Repeated dosing with risperidone, an antipsychotic drug used to treat disorganized or psychotic thinking, was effective in blunting the euphoric highs associated with cocaine use in nine human volunteers.

The subjects treated with low doses of risperidone for 5 days prior to receiving intravenous (IV) cocaine reported perceiving less of a high than they did from the same amount of IV cocaine received prior to the risperidone pretreatment. The scientists from the UCLA School of Medicine who conducted the study say that risperidone reduced the high a significant but modest degree, about 15 percent.

Previous studies using a single dose of dopamine antagonists failed to reduce the perceived effects of cocaine. The UCLA scientists concluded that repeated dosing, rather than a single treatment, may be necessary. Medications such as risperidone block specific dopamine and serotonin receptors, elements of the brain circuitry that are thought to play a role in the perception of pleasure and in craving.
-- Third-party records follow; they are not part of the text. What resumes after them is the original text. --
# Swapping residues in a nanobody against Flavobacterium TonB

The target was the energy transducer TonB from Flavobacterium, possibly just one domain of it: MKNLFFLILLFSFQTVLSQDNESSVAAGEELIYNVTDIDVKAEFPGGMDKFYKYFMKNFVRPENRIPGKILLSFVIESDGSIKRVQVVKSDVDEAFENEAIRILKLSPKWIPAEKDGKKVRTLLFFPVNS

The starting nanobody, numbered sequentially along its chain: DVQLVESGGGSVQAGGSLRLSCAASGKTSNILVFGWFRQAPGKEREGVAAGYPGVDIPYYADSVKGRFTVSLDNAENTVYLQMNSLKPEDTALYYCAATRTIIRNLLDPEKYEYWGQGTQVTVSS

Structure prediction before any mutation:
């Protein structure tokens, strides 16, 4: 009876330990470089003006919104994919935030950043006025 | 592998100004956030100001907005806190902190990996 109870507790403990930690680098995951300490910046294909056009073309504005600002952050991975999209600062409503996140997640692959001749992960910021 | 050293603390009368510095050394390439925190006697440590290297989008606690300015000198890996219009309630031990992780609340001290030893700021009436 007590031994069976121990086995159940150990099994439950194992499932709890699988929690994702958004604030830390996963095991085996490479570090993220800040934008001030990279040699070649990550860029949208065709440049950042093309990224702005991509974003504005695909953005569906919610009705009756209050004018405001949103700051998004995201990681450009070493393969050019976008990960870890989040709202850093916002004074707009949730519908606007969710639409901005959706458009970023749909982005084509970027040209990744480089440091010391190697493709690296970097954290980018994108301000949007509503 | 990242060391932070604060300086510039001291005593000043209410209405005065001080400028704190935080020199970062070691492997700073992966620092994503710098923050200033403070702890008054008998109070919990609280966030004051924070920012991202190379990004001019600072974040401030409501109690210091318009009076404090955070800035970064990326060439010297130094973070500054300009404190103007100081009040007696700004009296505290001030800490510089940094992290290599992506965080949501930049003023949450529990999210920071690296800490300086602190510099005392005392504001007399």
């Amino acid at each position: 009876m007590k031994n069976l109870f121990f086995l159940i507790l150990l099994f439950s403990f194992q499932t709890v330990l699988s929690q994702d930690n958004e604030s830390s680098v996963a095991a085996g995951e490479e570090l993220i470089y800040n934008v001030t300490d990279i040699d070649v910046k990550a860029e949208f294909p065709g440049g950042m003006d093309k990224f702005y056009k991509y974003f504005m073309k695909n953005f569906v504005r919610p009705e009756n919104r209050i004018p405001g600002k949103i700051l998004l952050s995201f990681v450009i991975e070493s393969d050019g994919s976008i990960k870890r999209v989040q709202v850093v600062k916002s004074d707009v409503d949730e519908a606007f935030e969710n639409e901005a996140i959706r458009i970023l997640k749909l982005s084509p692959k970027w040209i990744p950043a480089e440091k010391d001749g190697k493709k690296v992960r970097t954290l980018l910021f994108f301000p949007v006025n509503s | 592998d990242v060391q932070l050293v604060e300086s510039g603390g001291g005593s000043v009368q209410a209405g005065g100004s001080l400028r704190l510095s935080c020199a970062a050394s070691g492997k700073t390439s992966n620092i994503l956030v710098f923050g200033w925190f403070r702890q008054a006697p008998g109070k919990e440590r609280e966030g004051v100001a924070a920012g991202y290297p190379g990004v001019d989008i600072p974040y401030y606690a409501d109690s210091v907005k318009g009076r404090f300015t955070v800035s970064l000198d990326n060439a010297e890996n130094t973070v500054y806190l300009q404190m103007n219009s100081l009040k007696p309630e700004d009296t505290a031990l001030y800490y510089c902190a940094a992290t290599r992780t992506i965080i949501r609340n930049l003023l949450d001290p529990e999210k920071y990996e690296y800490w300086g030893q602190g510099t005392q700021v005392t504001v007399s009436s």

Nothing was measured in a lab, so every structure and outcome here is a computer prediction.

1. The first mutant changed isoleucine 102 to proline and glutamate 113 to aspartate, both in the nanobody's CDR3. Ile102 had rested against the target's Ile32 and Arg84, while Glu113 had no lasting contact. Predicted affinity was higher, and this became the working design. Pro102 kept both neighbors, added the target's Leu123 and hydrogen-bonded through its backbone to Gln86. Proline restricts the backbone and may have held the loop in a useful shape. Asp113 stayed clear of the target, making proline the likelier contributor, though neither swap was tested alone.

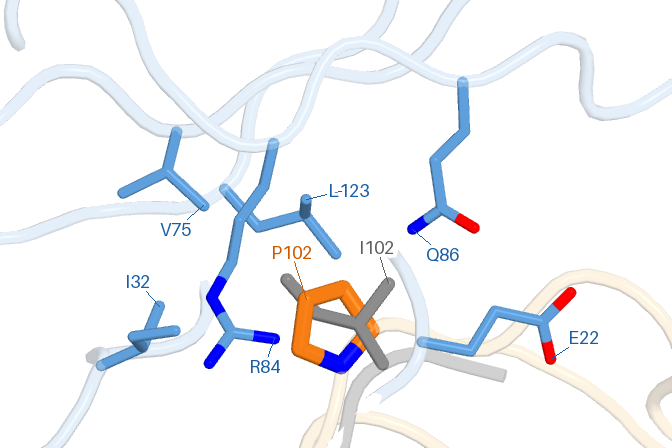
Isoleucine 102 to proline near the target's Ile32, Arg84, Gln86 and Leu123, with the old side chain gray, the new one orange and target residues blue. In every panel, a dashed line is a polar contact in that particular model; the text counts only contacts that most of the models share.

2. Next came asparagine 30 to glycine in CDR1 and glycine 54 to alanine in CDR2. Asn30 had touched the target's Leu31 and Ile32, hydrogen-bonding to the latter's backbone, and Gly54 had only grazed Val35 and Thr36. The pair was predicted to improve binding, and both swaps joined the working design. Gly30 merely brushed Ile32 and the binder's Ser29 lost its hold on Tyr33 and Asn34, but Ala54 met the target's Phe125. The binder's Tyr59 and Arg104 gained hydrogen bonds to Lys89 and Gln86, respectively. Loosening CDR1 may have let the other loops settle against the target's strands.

  • WHAT IT MEANS: Although risperidone effectively blocked dopamine receptors, there was only a modest reduction in cocaine-induced euphoria, suggesting that mechanisms other than those receptors may be important in drug induced euphoria. A better understanding of the neurochemical basis for stimulant-based euphoria is critical to the development of better treatments for stimulant addiction.

Lead investigator Dr. Thomas F. Newton published the study in issue 102:3 of Psychiatry Research.